After two decades of patchwork importing, exchange-rate volatility, and retailers acting as their own freight brokers, Brompton Bicycle in Canada now has a home. For the first time, one of the world’s most influential urban mobility brands will move through a centralized Canadian warehouse, priced in Canadian dollars and supplied to retailers across the country with predictable lead times and domestic warranty support. Brompton’s CEO, Will Butler-Adams, has framed the company’s mission as reshaping how cities function. At Pedaal, our mission is massive network growth, and above all, to engineer change.
The Long Fold
This appointment is the result of a long relationship with Brompton and an equally long commitment to building the category in Canada. This did not happen overnight. The founders of Pedaal were the first to import Brompton into Canada in the early 2000s, at a moment when folding bikes were considered eccentric and the North American market barely understood the category. Our belief was that dense cities would eventually demand smaller, more precise transportation tools, and that folding bikes would become indispensable in a country defined by vertical living, winter storage constraints, and long commutes stitched together with transit.

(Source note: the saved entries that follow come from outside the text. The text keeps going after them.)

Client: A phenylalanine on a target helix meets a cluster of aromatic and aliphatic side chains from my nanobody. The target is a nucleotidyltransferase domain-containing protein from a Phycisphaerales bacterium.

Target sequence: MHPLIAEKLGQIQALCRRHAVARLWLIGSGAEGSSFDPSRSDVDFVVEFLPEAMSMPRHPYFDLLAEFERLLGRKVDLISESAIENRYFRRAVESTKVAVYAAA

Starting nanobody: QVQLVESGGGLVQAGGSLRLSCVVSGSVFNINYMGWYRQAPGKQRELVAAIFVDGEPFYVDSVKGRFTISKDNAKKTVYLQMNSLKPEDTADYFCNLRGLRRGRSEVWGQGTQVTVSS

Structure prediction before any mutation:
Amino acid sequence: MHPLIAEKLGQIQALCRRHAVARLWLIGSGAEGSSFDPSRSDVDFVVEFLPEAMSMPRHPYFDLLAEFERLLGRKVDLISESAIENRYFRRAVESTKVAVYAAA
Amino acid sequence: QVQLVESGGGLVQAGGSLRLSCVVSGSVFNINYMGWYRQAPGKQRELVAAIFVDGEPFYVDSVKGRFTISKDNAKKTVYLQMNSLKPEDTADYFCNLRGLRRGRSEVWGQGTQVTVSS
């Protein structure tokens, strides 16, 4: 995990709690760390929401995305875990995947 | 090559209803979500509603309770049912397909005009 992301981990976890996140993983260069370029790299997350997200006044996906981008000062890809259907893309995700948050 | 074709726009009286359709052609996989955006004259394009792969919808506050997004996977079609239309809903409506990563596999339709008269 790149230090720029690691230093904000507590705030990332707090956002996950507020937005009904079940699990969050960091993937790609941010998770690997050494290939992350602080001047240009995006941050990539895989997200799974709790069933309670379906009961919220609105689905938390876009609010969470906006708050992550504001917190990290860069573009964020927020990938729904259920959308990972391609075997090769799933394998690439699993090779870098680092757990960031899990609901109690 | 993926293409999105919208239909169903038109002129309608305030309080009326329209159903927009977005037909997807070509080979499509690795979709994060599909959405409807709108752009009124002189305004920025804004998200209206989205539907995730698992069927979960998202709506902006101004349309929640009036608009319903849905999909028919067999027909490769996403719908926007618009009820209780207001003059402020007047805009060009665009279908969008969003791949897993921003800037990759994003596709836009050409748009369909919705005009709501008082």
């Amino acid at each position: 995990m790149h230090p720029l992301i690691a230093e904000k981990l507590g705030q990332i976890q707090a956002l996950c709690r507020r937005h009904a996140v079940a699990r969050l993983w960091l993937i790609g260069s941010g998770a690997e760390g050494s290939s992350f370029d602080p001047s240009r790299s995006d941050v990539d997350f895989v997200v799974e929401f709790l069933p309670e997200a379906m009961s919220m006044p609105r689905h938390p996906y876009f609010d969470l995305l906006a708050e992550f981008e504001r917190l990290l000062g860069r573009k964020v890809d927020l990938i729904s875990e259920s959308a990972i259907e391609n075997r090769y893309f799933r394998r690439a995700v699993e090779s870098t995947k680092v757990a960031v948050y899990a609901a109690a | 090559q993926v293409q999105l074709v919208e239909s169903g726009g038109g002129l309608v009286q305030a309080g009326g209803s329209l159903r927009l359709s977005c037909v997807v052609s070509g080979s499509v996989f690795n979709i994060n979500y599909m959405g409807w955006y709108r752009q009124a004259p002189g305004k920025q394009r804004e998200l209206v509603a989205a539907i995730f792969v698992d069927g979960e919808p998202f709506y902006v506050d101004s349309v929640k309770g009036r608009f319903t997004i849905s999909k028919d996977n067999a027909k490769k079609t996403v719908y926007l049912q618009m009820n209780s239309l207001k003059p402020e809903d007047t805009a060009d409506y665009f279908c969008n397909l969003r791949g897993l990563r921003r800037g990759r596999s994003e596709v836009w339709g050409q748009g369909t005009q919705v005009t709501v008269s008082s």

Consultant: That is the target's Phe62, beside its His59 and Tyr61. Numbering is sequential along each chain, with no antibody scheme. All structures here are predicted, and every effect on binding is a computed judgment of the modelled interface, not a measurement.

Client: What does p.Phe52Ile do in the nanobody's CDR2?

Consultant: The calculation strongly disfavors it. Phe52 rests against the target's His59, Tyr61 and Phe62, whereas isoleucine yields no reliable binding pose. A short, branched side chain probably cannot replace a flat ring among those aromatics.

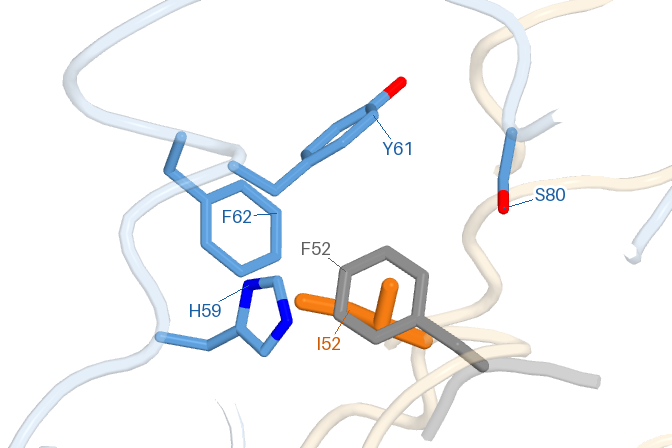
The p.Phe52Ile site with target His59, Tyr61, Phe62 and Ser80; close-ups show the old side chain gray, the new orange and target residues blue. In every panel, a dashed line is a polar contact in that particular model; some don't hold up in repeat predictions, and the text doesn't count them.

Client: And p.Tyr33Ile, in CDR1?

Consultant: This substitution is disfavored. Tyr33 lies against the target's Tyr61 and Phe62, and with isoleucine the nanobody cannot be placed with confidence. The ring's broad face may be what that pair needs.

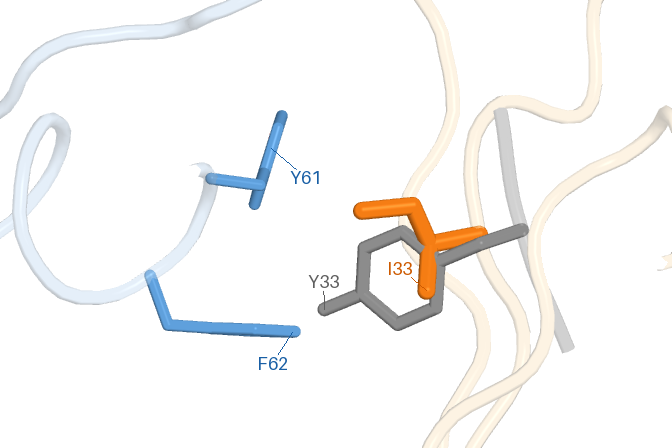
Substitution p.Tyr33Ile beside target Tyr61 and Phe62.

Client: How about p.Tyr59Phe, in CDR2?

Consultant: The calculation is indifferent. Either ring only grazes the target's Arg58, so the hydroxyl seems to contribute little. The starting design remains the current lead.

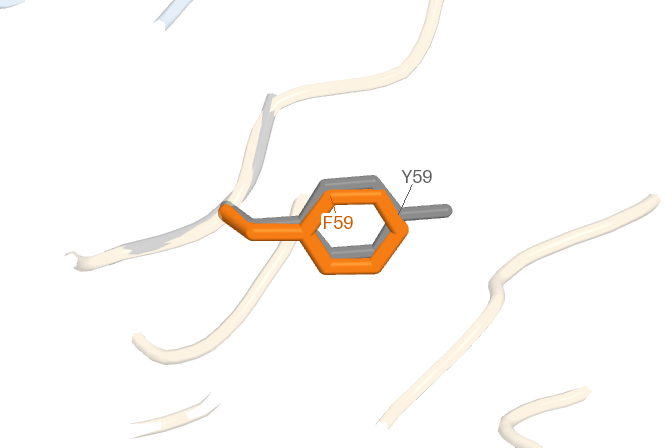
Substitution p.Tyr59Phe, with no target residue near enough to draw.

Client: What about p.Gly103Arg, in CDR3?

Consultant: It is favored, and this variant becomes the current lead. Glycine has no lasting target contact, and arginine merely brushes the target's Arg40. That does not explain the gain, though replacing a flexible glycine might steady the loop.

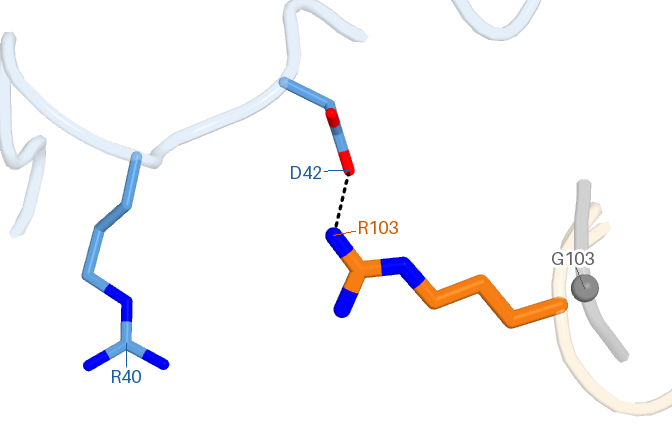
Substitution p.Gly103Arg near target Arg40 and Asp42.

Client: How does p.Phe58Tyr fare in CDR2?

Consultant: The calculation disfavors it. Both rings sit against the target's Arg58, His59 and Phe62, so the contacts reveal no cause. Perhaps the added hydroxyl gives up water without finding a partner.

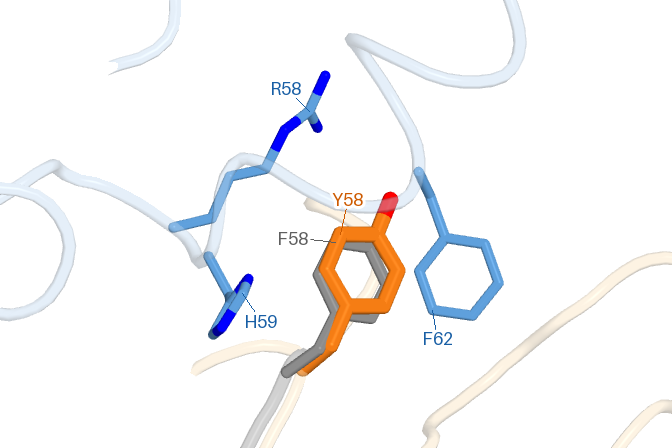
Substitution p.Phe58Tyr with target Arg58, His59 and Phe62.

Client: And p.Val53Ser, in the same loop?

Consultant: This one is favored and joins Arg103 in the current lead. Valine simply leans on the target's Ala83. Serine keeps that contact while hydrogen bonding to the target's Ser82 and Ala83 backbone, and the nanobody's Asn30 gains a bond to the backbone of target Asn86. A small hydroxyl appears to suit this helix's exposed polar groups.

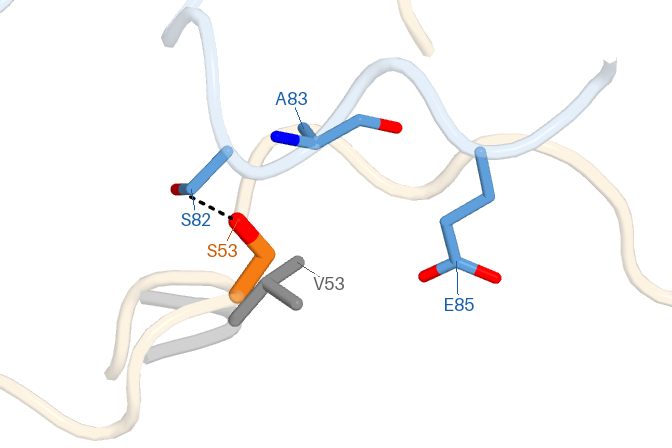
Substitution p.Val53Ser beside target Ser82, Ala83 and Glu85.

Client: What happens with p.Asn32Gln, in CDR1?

Canada has never been a question mark for Brompton. The riders were already here, the urban fabric made sense for the product, and committed shops were prepared to do the work. Even with inconsistent supply, the brand built one of its strongest followings in North America. What held it back was logistics. Until now, Canadian retailers have largely been forced to act as miniature importers, managing overseas orders, currency risk, customs, and long lead times while carrying inventory risk long before bikes reach the sales floor. That fragmentation has constrained growth, discouraged new dealers, and left customers with unpredictable access to bikes and service parts.
A New Chapter Unfolds
Pedaal’s mandate is to replace that patchwork with a coherent system that engineers growth. Under the new model, Brompton bikes and parts will move through a centralized Canadian import and warehouse, supplied to retailers in Canadian dollars, at consistent national pricing, with predictable replenishment and domestic lead times. Warranty support and essential service parts will ship within Canada. “The last mile isn’t a theory problem,” says Eric Kamphof, co-founder of Pedaal. “We already know the solution works. But, if people can’t get the product, the use case never scales. Our first job is to make sure Brompton is here, in stock, and ready to move.”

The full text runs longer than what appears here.